EXERCISE: Search the listing for the string "binding" and copy every line that contains it.
-=-=-=-=-
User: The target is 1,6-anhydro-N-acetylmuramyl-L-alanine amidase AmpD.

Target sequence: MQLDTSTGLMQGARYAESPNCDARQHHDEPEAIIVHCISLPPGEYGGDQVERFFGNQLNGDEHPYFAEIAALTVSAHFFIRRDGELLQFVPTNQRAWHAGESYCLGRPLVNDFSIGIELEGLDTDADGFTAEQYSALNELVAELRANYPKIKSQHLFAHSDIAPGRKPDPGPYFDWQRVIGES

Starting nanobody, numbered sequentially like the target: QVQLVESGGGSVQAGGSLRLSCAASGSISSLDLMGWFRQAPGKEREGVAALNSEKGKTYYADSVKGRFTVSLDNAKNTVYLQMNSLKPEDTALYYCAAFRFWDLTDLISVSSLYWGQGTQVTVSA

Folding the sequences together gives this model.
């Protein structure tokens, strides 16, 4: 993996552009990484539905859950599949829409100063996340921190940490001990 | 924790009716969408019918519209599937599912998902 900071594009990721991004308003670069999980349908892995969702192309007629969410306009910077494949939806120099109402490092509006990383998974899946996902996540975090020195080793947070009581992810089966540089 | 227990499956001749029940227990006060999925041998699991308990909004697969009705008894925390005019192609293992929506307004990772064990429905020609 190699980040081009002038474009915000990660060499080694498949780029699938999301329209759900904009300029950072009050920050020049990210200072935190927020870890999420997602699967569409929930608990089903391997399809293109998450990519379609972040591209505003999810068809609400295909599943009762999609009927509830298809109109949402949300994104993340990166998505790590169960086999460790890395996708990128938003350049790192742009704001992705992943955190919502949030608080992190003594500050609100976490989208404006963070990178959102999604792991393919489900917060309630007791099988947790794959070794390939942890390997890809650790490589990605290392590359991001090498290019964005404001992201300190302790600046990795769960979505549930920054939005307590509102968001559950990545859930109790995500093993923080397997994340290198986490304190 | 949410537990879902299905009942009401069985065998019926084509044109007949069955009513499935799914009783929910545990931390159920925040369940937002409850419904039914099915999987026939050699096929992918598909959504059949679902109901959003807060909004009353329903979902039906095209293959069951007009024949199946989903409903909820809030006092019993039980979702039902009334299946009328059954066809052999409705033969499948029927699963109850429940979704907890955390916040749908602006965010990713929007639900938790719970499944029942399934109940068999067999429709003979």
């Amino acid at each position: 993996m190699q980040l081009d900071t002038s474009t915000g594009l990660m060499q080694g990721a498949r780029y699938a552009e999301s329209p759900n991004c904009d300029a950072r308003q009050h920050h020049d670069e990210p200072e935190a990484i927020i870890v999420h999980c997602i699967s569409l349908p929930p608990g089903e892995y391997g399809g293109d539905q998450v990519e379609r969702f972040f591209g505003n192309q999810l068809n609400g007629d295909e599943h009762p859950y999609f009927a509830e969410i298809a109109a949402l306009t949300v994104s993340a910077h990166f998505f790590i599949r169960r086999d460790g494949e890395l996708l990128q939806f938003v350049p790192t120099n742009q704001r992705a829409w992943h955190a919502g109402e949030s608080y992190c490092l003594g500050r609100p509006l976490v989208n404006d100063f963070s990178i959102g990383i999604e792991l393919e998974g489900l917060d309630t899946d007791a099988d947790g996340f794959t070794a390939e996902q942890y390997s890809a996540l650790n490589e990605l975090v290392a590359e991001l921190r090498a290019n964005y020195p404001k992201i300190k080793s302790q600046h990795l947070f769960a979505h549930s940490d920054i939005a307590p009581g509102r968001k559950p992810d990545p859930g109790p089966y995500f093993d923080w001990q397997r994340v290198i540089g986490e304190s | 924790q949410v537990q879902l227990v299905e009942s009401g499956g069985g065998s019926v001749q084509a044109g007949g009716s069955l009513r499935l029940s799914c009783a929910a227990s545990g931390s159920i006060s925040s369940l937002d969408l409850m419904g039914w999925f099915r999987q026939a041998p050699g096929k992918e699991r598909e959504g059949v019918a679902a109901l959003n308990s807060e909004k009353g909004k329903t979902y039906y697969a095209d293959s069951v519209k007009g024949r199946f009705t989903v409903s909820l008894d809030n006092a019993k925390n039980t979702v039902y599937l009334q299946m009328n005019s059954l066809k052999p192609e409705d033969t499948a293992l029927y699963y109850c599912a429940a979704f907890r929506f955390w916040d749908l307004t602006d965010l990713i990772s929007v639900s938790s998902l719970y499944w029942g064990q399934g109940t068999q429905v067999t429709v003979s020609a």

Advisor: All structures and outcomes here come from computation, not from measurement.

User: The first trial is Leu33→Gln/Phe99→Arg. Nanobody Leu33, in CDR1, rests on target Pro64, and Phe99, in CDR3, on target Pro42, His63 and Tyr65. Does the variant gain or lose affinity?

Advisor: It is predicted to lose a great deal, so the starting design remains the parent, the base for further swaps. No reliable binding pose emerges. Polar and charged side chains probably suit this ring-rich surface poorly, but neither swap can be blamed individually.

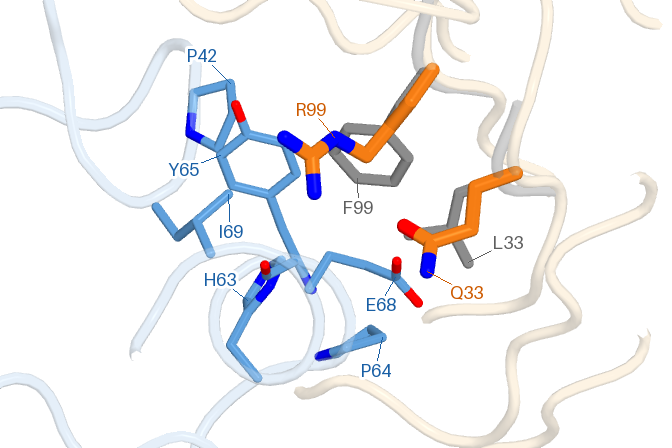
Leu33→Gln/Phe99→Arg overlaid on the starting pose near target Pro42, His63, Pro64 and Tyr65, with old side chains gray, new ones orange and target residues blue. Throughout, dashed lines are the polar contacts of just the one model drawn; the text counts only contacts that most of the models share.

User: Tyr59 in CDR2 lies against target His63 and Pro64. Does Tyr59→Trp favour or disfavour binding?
-=-=-=-=-
ANSWER BELOW:
Advisor: It is predicted to lose a great deal, so the starting design remains the parent, the base for further swaps. No reliable binding pose emerges. Polar and charged side chains probably suit this ring-rich surface poorly, but neither swap can be blamed individually.
User: Tyr59 in CDR2 lies against target His63 and Pro64. Does Tyr59→Trp favour or disfavour binding?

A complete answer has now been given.